§ **Stored entries**:
# # # # # # #

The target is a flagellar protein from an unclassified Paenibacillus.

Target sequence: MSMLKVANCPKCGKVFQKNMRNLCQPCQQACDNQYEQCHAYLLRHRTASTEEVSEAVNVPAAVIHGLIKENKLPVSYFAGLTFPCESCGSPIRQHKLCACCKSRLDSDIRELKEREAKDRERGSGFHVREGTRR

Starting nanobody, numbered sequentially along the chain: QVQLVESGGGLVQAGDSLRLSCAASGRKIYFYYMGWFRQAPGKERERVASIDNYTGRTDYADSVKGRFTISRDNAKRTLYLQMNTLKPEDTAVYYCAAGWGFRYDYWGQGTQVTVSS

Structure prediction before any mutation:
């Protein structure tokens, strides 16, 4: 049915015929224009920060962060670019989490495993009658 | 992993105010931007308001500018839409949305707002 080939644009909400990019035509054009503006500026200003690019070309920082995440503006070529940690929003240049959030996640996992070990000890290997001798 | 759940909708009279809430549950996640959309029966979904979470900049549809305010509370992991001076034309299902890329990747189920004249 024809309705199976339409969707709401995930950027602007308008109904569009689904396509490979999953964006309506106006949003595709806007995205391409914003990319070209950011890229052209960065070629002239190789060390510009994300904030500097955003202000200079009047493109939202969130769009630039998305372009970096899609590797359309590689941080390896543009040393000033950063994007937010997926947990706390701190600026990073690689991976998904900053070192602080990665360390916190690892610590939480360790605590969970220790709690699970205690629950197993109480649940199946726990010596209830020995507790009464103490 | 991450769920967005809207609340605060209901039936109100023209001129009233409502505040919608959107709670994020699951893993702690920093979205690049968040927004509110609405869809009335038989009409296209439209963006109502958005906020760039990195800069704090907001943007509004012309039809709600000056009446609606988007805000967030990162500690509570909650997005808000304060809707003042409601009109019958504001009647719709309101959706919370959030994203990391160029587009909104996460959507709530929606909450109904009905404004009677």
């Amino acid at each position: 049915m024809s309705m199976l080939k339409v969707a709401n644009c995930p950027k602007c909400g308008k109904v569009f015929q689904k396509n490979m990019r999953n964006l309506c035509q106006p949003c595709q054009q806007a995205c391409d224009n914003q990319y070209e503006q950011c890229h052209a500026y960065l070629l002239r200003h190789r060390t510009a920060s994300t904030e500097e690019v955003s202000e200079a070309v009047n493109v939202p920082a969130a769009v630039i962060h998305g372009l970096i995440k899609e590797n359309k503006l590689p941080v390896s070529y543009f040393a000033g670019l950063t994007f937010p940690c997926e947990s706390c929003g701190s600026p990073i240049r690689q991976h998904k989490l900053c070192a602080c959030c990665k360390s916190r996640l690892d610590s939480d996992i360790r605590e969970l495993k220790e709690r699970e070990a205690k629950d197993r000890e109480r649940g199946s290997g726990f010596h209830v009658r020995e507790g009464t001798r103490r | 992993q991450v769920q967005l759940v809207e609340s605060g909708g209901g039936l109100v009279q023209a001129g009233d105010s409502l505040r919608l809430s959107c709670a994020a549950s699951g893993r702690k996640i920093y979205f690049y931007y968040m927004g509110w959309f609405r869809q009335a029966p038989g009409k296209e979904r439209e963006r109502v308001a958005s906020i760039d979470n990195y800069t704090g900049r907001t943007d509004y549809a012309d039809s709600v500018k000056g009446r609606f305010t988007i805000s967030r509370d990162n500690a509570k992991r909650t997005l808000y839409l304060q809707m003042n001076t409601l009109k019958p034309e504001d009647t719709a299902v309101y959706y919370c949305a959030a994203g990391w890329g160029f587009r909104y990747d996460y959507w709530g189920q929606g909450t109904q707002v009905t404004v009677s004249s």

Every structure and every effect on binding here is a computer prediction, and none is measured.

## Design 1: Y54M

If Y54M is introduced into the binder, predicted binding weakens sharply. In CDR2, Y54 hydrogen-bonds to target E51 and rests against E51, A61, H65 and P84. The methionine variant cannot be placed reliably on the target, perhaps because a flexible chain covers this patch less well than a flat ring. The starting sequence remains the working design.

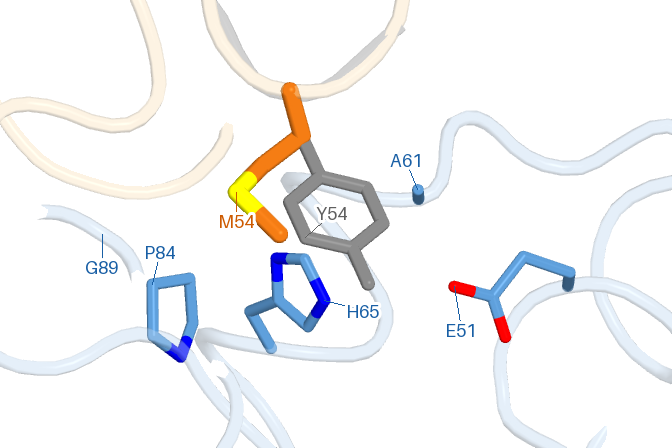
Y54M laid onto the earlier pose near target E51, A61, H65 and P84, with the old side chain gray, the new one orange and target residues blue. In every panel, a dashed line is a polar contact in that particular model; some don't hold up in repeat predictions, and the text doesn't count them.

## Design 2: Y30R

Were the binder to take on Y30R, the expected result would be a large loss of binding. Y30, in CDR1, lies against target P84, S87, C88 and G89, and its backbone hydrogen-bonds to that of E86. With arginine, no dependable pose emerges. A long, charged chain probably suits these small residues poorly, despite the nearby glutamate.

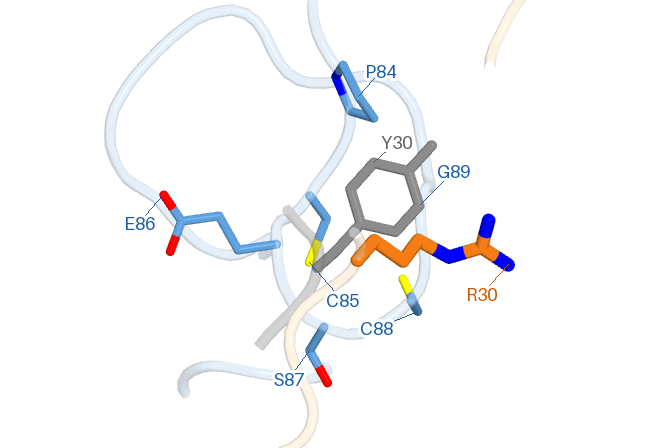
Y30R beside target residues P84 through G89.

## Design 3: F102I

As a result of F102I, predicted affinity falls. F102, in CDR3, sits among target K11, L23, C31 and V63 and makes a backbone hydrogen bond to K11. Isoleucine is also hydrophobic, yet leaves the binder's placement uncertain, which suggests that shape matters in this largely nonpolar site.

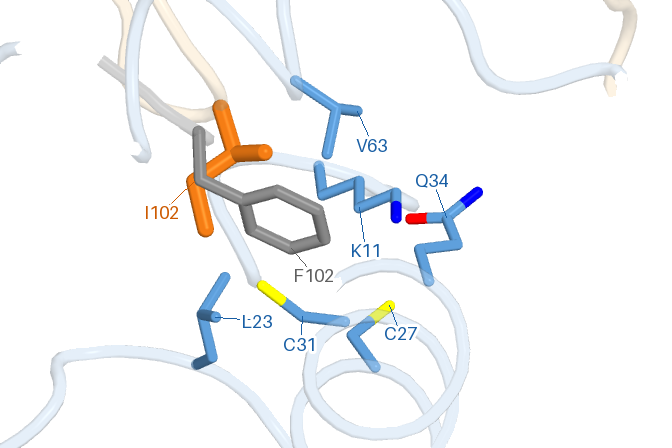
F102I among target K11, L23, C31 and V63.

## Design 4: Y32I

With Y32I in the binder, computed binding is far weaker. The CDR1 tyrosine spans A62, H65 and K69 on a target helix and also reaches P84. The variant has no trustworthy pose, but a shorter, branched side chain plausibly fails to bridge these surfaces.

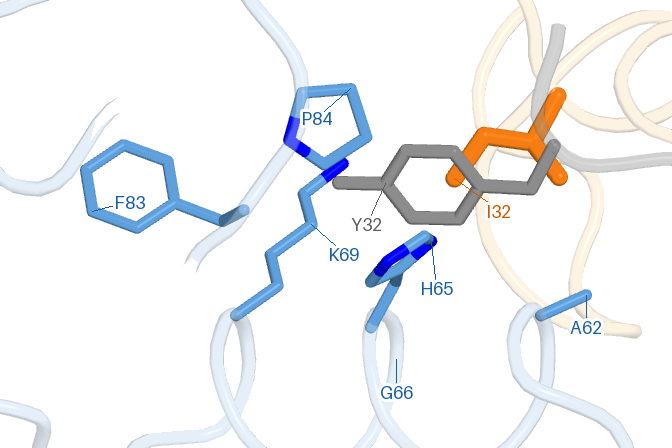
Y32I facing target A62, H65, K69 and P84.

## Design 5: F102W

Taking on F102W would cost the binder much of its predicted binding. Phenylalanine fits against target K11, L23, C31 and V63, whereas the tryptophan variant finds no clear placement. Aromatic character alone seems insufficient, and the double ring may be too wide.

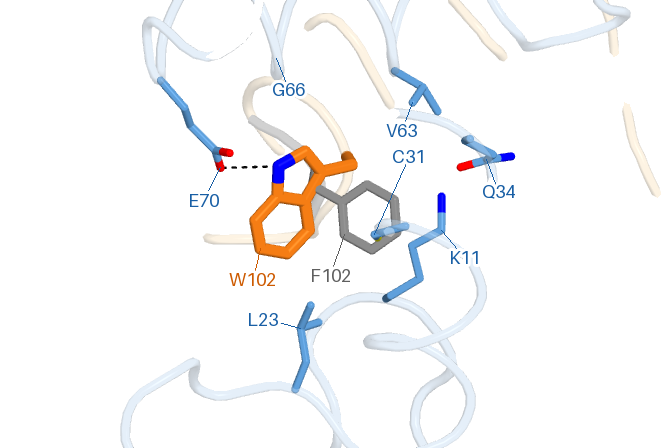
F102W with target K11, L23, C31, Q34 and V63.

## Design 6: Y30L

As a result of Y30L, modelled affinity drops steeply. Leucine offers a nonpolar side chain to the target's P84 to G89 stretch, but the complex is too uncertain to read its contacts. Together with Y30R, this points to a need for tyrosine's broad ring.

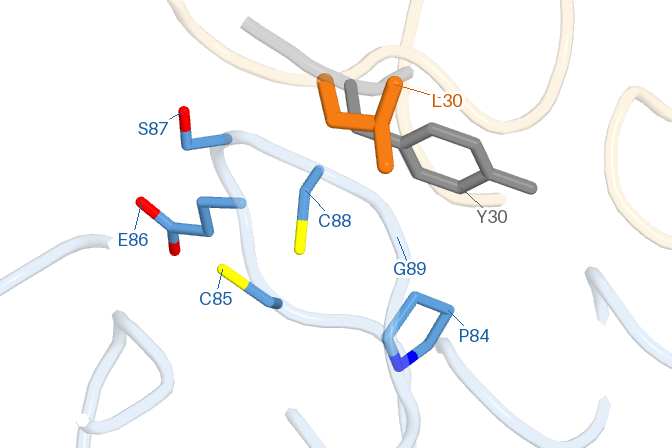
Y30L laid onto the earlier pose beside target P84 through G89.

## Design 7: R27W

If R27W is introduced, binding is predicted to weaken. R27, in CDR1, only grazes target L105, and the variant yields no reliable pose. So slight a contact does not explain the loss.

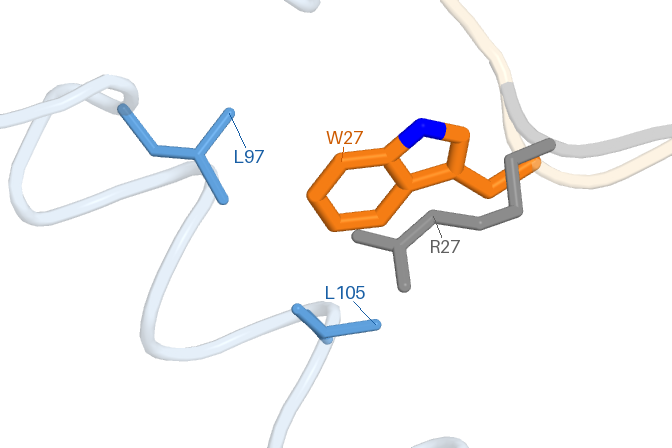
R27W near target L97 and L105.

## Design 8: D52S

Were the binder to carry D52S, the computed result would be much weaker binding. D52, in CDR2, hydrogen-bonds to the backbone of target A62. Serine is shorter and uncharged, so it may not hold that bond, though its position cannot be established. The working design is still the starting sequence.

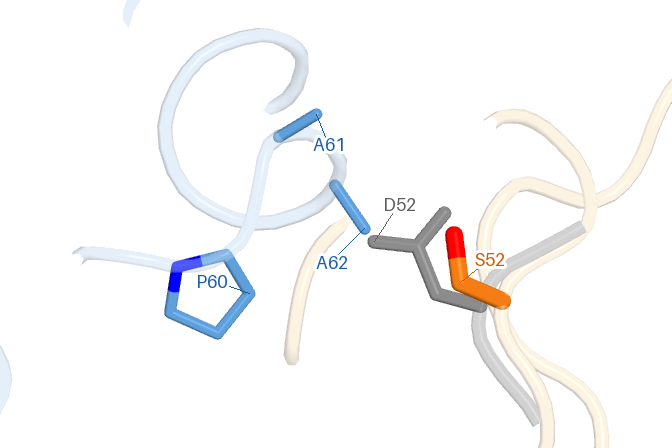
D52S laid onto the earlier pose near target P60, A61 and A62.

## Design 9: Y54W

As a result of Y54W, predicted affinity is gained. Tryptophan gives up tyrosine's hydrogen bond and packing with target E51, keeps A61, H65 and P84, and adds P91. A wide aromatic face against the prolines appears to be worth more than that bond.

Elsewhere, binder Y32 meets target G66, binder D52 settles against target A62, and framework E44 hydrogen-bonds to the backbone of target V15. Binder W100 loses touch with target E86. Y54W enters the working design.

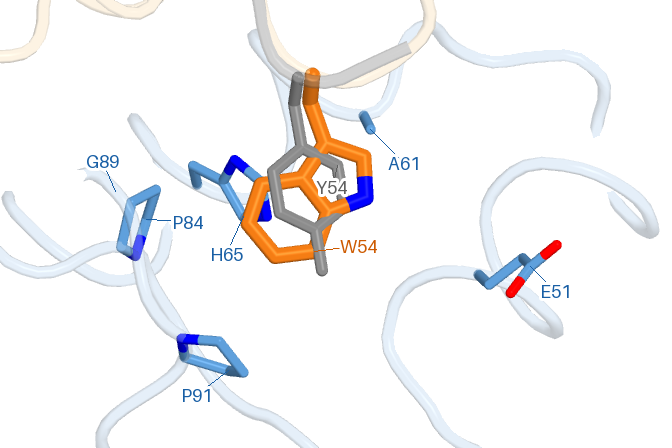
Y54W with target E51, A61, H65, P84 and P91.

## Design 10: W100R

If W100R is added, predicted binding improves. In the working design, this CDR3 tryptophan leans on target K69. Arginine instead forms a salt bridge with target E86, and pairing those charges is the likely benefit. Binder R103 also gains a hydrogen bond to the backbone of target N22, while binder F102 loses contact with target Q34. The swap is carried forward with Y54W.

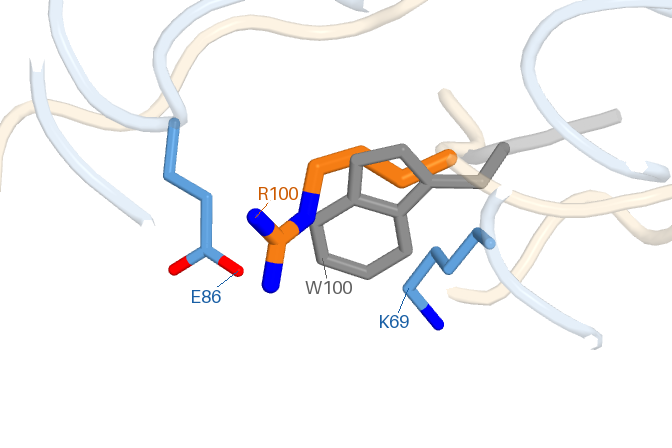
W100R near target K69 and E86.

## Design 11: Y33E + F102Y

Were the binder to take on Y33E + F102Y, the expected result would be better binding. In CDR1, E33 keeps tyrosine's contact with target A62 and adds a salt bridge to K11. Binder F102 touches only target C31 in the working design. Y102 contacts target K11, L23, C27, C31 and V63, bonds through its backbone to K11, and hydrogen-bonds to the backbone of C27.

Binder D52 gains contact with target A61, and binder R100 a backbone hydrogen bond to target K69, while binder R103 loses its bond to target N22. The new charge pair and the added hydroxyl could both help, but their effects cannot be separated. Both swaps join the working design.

# # # # # # #

For the data above, give the number of lines in which the word "beside" appears, and nothing more.

2